Work item: Look for the word "complex" in the data below, and copy every line that holds it.

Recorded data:

....

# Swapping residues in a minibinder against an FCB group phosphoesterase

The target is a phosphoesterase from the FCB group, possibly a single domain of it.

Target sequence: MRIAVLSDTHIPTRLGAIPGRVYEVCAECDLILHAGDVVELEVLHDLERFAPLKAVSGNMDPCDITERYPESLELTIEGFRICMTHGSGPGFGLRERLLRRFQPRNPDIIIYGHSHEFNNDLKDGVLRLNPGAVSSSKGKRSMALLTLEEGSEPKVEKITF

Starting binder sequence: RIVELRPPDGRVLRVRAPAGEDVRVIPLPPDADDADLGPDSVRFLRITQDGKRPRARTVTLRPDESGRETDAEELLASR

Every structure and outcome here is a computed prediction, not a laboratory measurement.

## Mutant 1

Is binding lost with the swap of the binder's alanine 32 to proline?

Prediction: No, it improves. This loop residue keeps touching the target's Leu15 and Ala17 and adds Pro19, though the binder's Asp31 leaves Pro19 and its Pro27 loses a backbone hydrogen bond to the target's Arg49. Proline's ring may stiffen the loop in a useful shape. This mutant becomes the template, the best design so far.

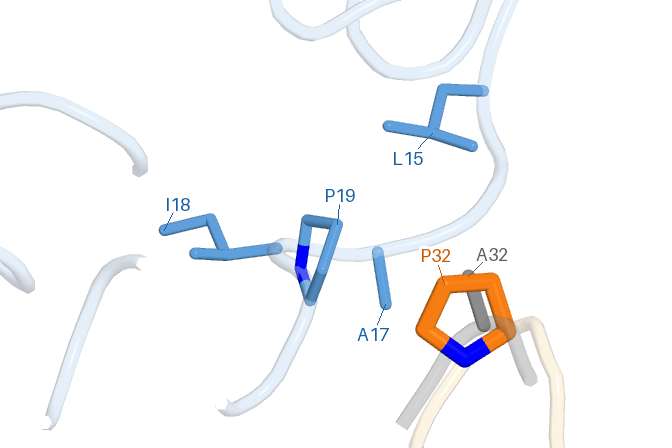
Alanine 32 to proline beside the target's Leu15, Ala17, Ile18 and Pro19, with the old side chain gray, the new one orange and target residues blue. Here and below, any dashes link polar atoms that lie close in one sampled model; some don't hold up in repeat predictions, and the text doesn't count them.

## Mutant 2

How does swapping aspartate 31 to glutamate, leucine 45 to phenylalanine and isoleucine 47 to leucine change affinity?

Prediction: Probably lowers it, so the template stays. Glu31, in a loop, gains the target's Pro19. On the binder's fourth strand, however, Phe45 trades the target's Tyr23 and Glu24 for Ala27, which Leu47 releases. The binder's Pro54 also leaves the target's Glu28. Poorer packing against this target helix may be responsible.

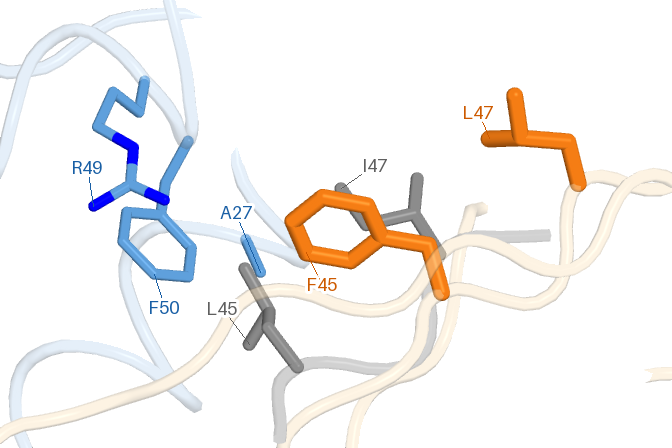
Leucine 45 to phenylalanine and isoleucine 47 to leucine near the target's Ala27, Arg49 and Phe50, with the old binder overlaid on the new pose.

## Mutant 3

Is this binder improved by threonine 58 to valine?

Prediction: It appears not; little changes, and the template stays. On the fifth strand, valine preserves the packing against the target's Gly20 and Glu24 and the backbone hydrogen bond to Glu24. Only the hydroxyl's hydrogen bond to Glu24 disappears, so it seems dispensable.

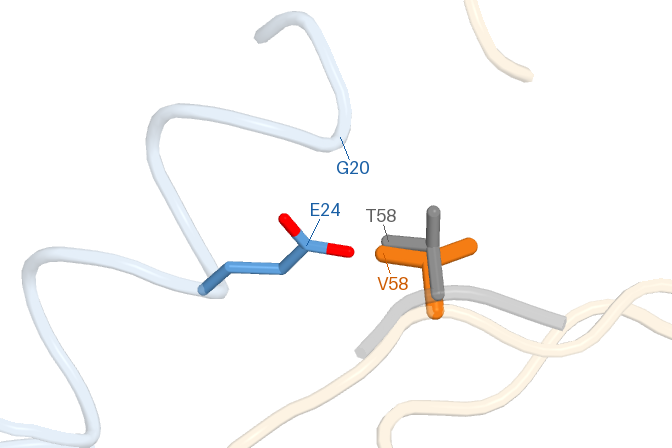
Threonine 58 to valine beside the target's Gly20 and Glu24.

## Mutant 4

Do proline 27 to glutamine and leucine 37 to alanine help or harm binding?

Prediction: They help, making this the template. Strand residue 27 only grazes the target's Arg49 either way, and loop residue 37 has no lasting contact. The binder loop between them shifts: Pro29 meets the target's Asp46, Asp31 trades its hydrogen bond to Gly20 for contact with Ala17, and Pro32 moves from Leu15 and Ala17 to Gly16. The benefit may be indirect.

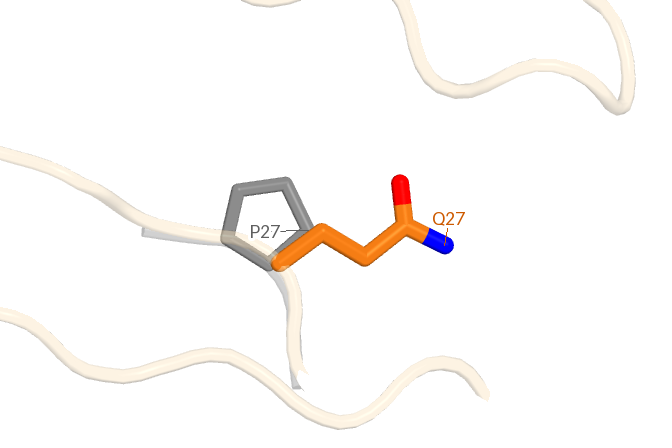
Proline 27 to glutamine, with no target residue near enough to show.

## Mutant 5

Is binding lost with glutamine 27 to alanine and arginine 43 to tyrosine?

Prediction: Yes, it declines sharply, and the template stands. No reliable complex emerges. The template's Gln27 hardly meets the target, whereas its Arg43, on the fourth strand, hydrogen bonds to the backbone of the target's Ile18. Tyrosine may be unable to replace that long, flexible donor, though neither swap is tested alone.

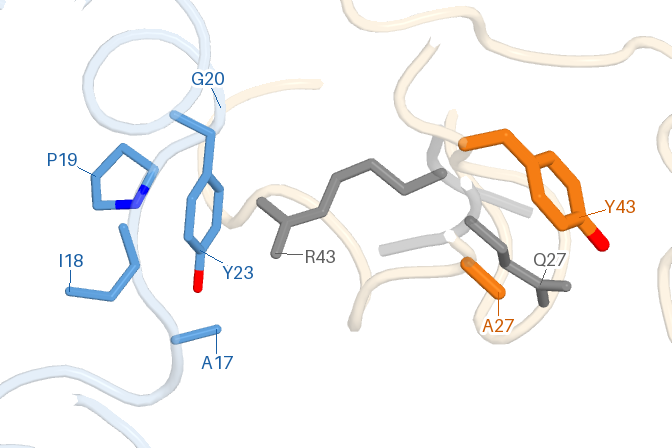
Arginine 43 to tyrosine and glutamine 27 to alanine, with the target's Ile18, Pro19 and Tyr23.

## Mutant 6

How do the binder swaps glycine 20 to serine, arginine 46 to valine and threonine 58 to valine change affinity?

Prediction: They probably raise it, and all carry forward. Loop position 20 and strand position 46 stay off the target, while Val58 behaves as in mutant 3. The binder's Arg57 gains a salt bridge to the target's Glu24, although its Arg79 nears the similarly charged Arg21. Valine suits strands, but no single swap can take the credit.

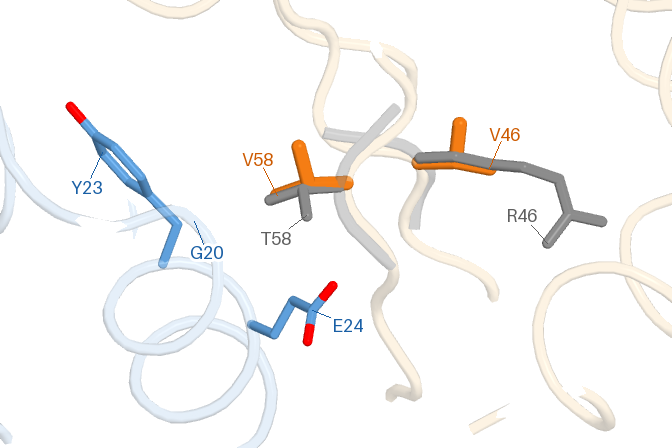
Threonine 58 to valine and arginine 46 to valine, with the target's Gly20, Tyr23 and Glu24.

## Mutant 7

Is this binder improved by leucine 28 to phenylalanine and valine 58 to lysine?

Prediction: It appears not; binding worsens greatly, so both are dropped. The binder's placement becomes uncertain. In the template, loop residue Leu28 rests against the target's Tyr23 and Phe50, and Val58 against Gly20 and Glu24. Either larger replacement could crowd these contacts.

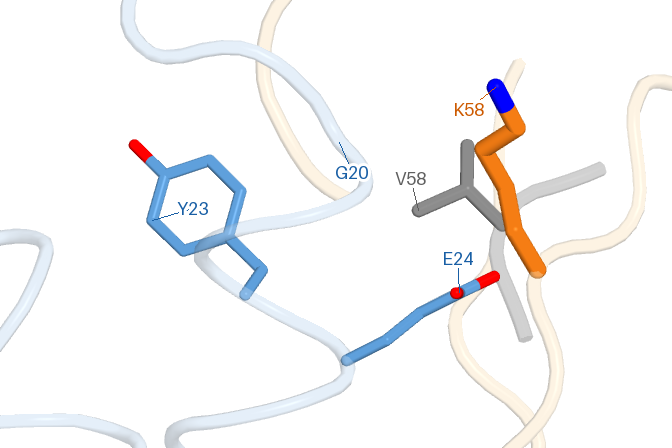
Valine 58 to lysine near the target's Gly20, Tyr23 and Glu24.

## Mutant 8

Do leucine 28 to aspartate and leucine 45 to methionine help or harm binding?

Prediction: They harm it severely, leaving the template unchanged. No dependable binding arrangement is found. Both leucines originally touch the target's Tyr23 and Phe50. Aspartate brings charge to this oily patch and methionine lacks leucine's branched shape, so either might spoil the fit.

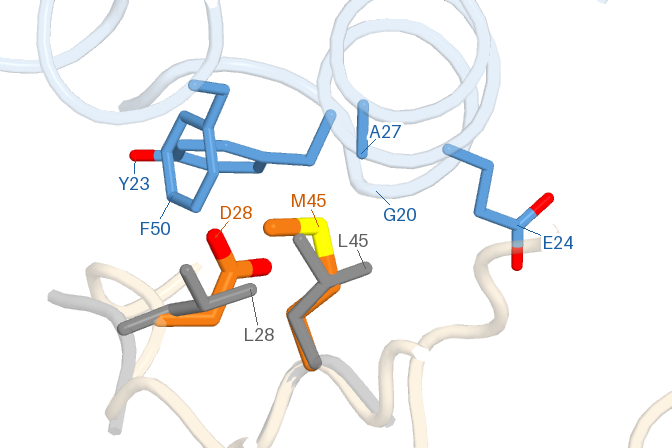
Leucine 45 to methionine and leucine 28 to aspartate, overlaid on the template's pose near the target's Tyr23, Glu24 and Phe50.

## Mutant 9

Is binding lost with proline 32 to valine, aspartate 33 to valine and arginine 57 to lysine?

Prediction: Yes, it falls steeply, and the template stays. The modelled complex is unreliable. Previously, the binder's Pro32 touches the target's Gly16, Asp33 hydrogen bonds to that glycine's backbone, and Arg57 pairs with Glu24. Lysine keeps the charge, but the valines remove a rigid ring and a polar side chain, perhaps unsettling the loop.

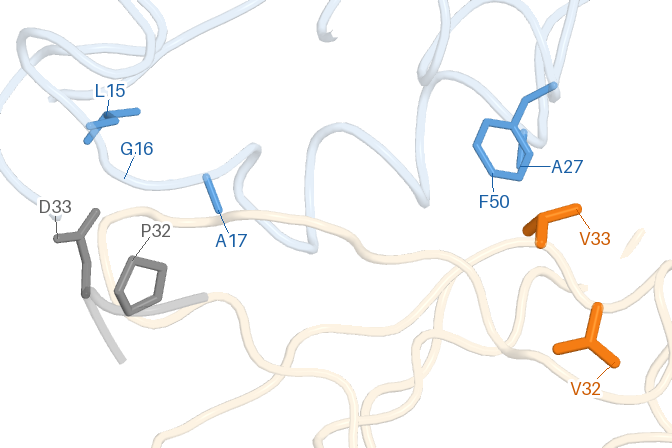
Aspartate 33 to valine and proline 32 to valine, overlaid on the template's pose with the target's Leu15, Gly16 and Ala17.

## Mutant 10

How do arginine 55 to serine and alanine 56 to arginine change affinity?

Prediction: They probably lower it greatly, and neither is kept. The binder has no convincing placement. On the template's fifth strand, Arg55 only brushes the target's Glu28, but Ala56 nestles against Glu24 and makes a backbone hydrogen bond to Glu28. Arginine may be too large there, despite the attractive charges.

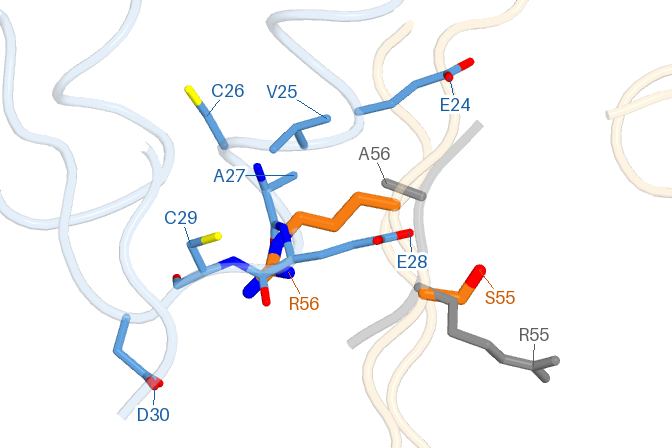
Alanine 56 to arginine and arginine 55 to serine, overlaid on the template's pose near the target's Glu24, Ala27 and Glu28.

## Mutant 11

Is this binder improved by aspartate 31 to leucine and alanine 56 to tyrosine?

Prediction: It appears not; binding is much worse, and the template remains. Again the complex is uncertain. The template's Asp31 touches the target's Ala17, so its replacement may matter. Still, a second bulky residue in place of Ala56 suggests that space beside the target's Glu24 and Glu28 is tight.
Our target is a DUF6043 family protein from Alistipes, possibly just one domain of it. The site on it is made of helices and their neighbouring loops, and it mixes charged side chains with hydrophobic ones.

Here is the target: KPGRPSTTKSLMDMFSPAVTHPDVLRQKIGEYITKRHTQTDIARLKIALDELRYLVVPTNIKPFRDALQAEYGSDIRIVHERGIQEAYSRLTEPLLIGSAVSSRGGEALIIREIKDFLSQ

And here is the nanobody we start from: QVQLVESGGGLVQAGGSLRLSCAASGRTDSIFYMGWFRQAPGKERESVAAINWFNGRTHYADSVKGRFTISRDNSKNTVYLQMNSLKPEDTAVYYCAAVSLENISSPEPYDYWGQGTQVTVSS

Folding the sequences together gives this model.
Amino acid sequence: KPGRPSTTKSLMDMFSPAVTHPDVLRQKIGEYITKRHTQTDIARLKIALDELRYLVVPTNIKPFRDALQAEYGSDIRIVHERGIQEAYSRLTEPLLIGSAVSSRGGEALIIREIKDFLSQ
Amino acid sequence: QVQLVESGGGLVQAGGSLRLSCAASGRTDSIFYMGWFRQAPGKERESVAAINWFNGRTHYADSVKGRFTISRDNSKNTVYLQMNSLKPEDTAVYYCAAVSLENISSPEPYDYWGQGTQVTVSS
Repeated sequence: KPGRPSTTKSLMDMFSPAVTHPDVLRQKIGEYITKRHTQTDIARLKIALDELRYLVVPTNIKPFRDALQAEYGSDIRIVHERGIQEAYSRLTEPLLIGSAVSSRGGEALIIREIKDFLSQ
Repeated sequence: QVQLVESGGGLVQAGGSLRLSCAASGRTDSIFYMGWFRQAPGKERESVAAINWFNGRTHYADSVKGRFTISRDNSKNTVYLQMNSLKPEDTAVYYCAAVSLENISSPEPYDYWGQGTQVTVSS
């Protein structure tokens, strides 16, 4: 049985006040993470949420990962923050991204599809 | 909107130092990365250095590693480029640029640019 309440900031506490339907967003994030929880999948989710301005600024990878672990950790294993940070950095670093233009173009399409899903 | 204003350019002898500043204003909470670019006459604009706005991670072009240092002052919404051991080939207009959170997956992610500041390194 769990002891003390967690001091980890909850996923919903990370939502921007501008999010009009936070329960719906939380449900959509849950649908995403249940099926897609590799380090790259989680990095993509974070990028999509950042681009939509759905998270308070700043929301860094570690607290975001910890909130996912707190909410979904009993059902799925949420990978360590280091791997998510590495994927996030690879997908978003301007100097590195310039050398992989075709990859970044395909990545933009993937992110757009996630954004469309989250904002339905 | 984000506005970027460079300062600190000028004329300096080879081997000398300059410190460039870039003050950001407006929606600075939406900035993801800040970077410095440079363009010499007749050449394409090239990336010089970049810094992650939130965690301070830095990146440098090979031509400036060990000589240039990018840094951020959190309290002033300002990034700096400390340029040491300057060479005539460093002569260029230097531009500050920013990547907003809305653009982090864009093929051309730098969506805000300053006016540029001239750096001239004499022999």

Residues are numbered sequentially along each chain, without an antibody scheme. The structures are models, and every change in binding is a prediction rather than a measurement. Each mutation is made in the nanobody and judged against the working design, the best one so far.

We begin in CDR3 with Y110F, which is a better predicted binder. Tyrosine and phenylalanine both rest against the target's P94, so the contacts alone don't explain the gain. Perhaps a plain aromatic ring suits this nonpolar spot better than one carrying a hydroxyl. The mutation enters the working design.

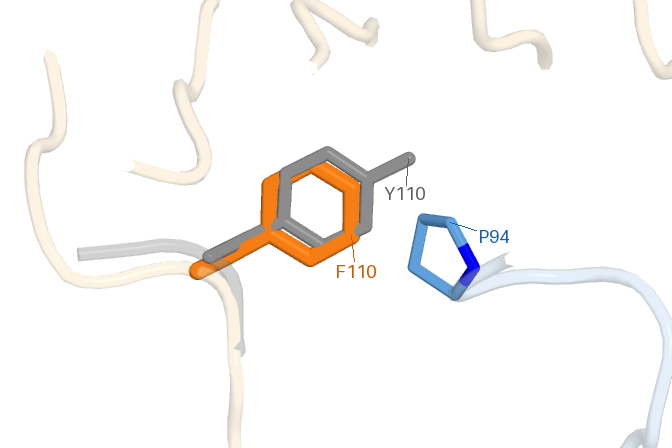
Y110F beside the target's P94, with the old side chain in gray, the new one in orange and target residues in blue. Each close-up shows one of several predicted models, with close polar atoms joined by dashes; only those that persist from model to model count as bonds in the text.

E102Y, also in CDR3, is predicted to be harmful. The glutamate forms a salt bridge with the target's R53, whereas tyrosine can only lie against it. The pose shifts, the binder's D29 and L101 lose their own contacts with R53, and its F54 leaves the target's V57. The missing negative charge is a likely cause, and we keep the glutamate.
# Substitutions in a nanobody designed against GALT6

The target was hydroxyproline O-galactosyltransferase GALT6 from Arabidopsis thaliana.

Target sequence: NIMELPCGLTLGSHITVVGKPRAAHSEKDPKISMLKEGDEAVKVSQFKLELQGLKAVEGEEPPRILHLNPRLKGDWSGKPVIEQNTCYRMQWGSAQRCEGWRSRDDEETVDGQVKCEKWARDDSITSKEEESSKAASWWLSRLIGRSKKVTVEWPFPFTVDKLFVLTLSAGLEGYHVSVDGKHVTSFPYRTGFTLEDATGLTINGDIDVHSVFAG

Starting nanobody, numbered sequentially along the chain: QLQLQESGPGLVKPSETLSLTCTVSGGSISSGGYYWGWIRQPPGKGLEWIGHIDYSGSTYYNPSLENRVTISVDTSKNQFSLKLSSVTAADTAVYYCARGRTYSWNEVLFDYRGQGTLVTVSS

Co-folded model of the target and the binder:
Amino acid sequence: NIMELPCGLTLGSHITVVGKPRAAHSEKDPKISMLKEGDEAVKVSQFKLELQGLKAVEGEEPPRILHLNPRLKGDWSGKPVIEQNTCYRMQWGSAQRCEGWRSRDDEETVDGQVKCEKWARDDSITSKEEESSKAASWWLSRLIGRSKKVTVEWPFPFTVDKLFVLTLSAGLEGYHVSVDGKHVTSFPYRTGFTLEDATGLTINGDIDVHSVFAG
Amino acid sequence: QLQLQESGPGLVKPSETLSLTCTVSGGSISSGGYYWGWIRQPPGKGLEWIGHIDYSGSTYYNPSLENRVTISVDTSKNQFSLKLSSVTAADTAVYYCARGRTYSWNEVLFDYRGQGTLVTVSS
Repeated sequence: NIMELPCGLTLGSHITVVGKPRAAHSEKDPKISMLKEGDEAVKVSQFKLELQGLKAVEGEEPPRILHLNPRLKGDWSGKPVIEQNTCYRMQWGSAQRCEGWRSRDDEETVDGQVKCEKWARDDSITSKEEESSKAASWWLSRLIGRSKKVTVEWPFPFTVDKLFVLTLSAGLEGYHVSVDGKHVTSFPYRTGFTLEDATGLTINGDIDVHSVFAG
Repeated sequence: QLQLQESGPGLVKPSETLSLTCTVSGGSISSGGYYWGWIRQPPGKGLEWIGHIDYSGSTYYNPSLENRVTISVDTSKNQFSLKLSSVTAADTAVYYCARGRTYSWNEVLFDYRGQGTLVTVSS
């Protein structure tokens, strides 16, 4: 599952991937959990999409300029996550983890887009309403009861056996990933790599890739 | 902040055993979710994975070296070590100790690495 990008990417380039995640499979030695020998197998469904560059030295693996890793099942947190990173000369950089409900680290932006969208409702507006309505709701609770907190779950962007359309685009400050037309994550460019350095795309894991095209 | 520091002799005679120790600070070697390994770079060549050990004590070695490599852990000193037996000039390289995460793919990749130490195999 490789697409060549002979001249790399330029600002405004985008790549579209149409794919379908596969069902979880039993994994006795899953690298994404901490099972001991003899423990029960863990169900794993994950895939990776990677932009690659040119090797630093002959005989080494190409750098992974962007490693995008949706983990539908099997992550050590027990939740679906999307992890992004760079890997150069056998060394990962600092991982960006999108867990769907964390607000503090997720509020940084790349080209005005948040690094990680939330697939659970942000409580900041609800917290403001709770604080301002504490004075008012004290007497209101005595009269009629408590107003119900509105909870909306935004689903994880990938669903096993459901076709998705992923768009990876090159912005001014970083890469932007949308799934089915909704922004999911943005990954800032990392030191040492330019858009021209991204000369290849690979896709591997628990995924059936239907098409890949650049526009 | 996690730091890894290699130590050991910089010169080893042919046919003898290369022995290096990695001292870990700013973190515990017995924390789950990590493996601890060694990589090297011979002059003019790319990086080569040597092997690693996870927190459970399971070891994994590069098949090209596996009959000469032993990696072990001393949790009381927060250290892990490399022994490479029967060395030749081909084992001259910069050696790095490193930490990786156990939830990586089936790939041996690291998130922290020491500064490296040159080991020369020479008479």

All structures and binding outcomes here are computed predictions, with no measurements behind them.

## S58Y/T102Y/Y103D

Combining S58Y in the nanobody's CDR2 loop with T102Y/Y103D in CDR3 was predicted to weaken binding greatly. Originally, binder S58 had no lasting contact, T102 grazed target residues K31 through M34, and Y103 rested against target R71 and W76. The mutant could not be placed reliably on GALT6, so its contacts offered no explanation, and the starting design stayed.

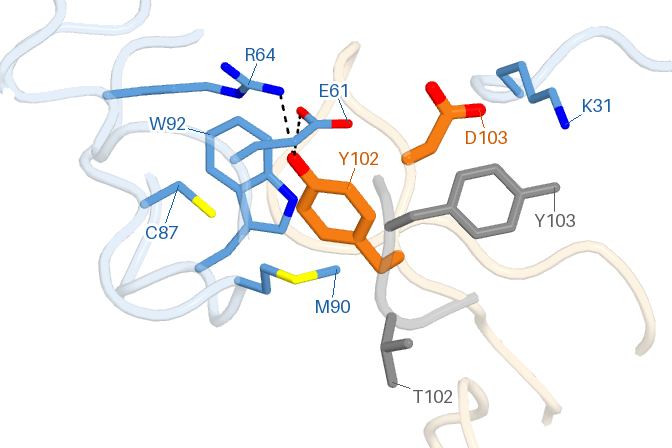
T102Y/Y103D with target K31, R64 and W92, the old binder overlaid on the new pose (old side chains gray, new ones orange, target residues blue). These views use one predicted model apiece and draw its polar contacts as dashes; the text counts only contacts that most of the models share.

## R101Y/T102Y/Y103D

....

Answer below:
Prediction: Yes, it declines sharply, and the template stands. No reliable complex emerges. The template's Gln27 hardly meets the target, whereas its Arg43, on the fourth strand, hydrogen bonds to the backbone of the target's Ile18. Tyrosine may be unable to replace that long, flexible donor, though neither swap is tested alone.
Prediction: Yes, it falls steeply, and the template stays. The modelled complex is unreliable. Previously, the binder's Pro32 touches the target's Gly16, Asp33 hydrogen bonds to that glycine's backbone, and Arg57 pairs with Glu24. Lysine keeps the charge, but the valines remove a rigid ring and a polar side chain, perhaps unsettling the loop.
Prediction: It appears not; binding is much worse, and the template remains. Again the complex is uncertain. The template's Asp31 touches the target's Ala17, so its replacement may matter. Still, a second bulky residue in place of Ala56 suggests that space beside the target's Glu24 and Glu28 is tight.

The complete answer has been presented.